Quoi exposer, où exposer
Le Salone n’est pas un hall unique mais un système de manifestations réparties sur Fiera Milano Rho, chacune avec un public légèrement différent :
- Salone Internazionale del Mobile — le cœur de l’ameublement, articulé par styles et typologies dans les halls de Rho. C’est ici que se joue la partie principale pour les fabricants de meubles et d’accessoires.
- Euroluce - Biennale Internationale de l’Éclairage — présente en 2027 (année impaire) : destination incontournable pour les marques de l’éclairage décoratif, technique et architectural, avec un public très spécialisé de lighting designers et de concepteurs.
- Workplace3.0 — mobilier de bureau et espaces de travail, avec des acheteurs du contract corporate, des facility managers et des concepteurs de bureaux.
- S.Project — produits de design et solutions décoratives et techniques pour l’intérieur : utile à qui se situe entre ameublement et matériaux/finitions.

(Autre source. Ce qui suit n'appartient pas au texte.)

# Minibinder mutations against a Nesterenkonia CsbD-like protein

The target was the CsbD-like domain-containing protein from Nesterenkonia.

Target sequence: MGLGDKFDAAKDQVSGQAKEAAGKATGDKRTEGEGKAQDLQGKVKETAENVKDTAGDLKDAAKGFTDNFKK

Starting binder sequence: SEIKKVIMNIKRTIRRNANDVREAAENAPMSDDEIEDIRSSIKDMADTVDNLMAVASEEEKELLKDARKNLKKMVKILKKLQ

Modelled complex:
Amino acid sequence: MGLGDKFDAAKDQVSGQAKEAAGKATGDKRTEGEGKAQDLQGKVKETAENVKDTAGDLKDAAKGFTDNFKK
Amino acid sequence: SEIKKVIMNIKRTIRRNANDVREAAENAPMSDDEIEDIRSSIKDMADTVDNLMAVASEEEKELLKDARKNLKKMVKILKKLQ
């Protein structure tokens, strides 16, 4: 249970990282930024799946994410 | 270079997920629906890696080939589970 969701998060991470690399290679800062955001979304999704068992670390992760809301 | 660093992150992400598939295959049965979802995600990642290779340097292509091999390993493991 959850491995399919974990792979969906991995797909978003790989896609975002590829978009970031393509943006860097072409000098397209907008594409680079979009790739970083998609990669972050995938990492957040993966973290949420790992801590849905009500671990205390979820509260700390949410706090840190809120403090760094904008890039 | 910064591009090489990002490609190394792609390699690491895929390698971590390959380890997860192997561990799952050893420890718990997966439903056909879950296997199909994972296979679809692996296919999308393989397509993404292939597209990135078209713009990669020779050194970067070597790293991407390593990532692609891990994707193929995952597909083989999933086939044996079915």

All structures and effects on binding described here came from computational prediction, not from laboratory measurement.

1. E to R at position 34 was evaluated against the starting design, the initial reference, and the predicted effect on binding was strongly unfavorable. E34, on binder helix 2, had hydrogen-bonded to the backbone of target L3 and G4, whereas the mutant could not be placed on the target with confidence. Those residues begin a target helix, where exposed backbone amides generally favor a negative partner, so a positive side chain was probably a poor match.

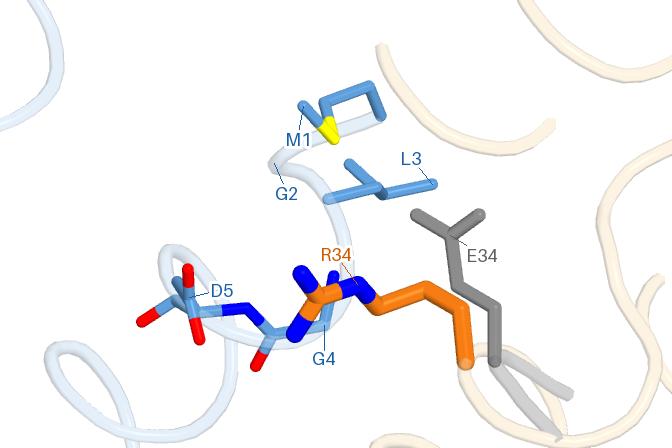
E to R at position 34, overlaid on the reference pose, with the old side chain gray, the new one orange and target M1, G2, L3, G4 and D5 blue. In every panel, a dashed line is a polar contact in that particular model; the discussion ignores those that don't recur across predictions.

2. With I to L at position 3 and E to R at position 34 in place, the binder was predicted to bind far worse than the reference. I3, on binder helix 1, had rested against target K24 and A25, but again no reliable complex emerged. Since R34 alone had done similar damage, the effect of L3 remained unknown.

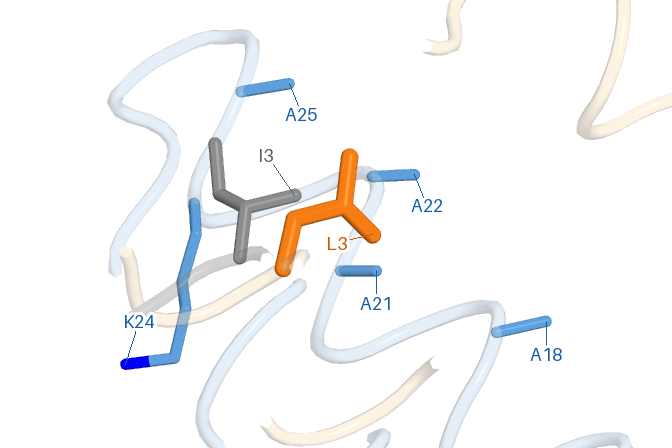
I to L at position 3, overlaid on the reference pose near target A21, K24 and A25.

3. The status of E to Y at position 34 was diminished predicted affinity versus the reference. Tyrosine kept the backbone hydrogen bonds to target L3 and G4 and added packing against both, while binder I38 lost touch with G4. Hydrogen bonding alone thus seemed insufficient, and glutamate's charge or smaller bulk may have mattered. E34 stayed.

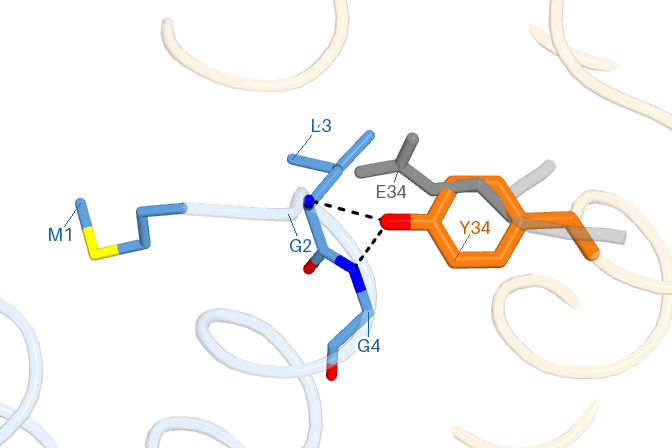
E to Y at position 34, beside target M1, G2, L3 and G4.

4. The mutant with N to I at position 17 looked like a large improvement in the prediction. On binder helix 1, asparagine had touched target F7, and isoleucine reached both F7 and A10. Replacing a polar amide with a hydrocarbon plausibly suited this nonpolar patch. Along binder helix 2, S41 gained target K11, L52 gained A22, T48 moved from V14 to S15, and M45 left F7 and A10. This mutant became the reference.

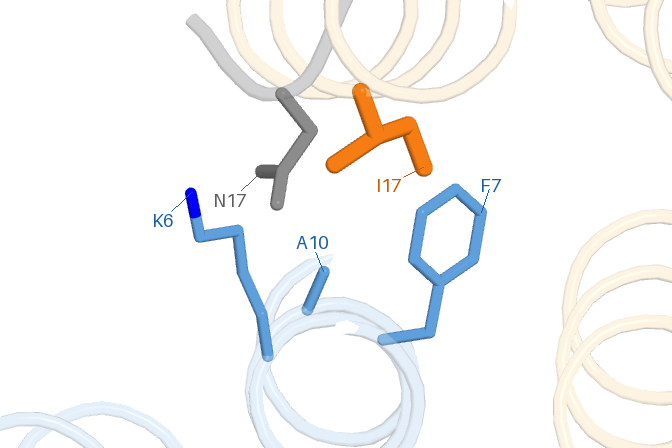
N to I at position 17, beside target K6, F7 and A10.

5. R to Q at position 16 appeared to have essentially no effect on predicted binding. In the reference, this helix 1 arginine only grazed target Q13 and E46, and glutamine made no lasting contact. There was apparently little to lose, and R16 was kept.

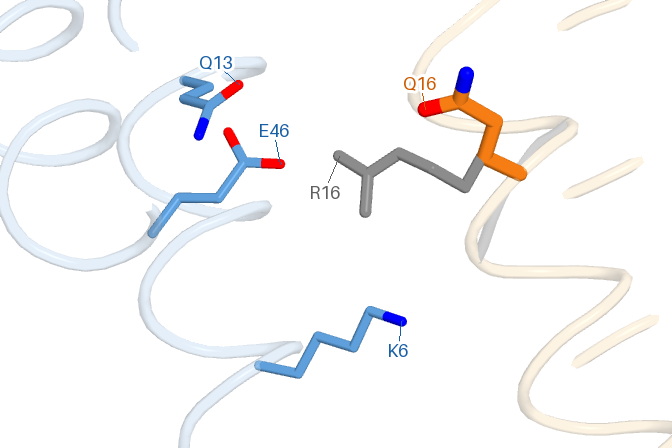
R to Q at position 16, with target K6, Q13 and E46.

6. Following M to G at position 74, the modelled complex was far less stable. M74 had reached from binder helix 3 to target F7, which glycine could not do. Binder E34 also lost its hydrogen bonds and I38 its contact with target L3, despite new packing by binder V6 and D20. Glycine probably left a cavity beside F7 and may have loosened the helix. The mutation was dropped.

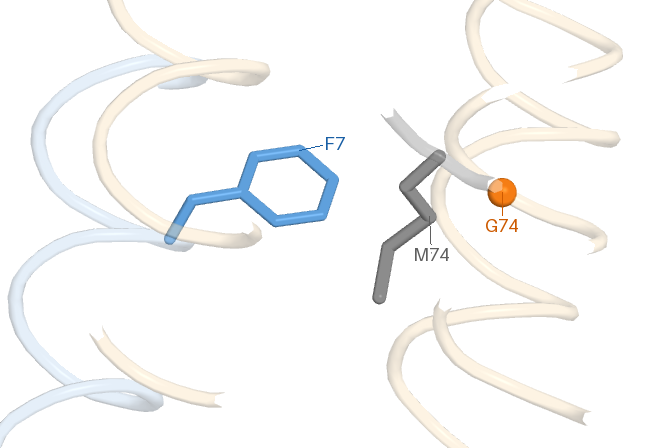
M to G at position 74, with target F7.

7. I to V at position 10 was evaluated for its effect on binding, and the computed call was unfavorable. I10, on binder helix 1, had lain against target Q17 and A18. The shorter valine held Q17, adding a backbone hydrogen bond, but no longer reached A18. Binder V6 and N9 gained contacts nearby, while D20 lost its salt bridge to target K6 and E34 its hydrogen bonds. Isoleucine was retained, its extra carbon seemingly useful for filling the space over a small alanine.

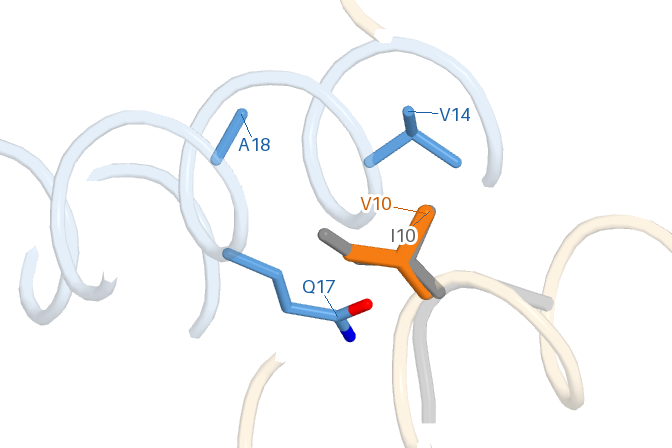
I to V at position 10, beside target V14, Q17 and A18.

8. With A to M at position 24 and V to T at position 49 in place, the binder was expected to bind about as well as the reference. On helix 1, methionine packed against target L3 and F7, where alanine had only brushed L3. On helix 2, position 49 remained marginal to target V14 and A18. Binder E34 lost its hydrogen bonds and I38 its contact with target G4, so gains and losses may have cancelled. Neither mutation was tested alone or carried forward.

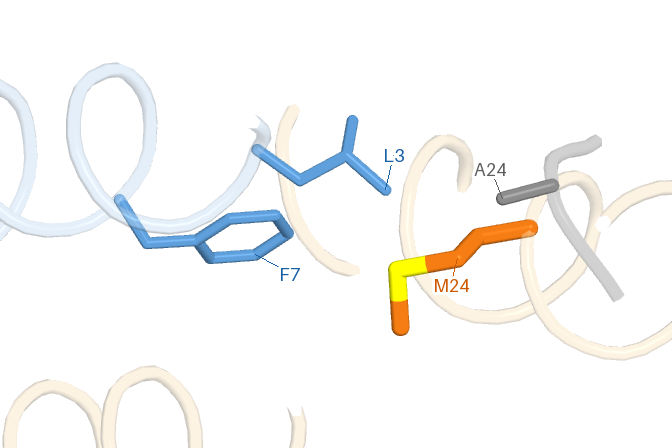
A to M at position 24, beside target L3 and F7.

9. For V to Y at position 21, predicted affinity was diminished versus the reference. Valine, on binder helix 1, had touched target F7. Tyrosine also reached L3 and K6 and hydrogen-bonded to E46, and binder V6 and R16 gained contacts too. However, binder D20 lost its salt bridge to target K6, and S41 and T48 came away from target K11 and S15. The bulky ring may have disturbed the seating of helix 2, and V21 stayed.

- SaloneSatellite — la vitrine des designers émergents de moins de 35 ans, qui à elle seule a attiré 39.000 visiteurs en 2025 : un lieu à tenir si vous cherchez des talents, des prototypes ou des partenariats produit.
Conseil pratique de positionnement : choisissez la manifestation en fonction de qui vous voulez vraiment rencontrer, pas seulement de ce que vous produisez. Un fabricant de lampes techniques à Euroluce parle à un public qui sait déjà ce qu’il cherche ; la même marque dans le hall ameublement généraliste se diluerait. Et si votre offre touche plusieurs mondes (par exemple le mobilier d’hôtellerie), évaluez comment intercepter le flux du Salone Contract, le fil curatorial dédié au projet et à l’hospitalité. Cartographiez à l’avance les halls voisins des vôtres : les visiteurs se déplacent par proximité, et savoir qui sont vos « voisins » vous aide à calibrer le message du stand.
Profil du visiteur
Le public du Salone est résolument professionnel et fortement international : en 2025, 68 % des visiteurs venaient de l’étranger, de 151 pays. Traduit en termes de qui s’arrête devant votre stand :
- Architectes et architectes d’intérieur (environ 30-40 %) — le groupe le plus nombreux et le plus influent. Souvent ils n’achètent pas en personne mais prescrivent : convaincre un concepteur signifie entrer dans ses cahiers des charges pour des mois.
- Revendeurs et distributeurs d’ameublement (environ 20-25 %) — intéressés par les marges, les conditions, les délais de livraison et les exclusivités territoriales. De vrais décideurs d’achat, même s’ils concluent après le salon.
- Acheteurs du contract — hôtellerie, bureaux, retail (environ 15-20 %) — ils raisonnent par projet et par volumes ; ils recherchent capacité de production, références et fiabilité plus que la pièce isolée.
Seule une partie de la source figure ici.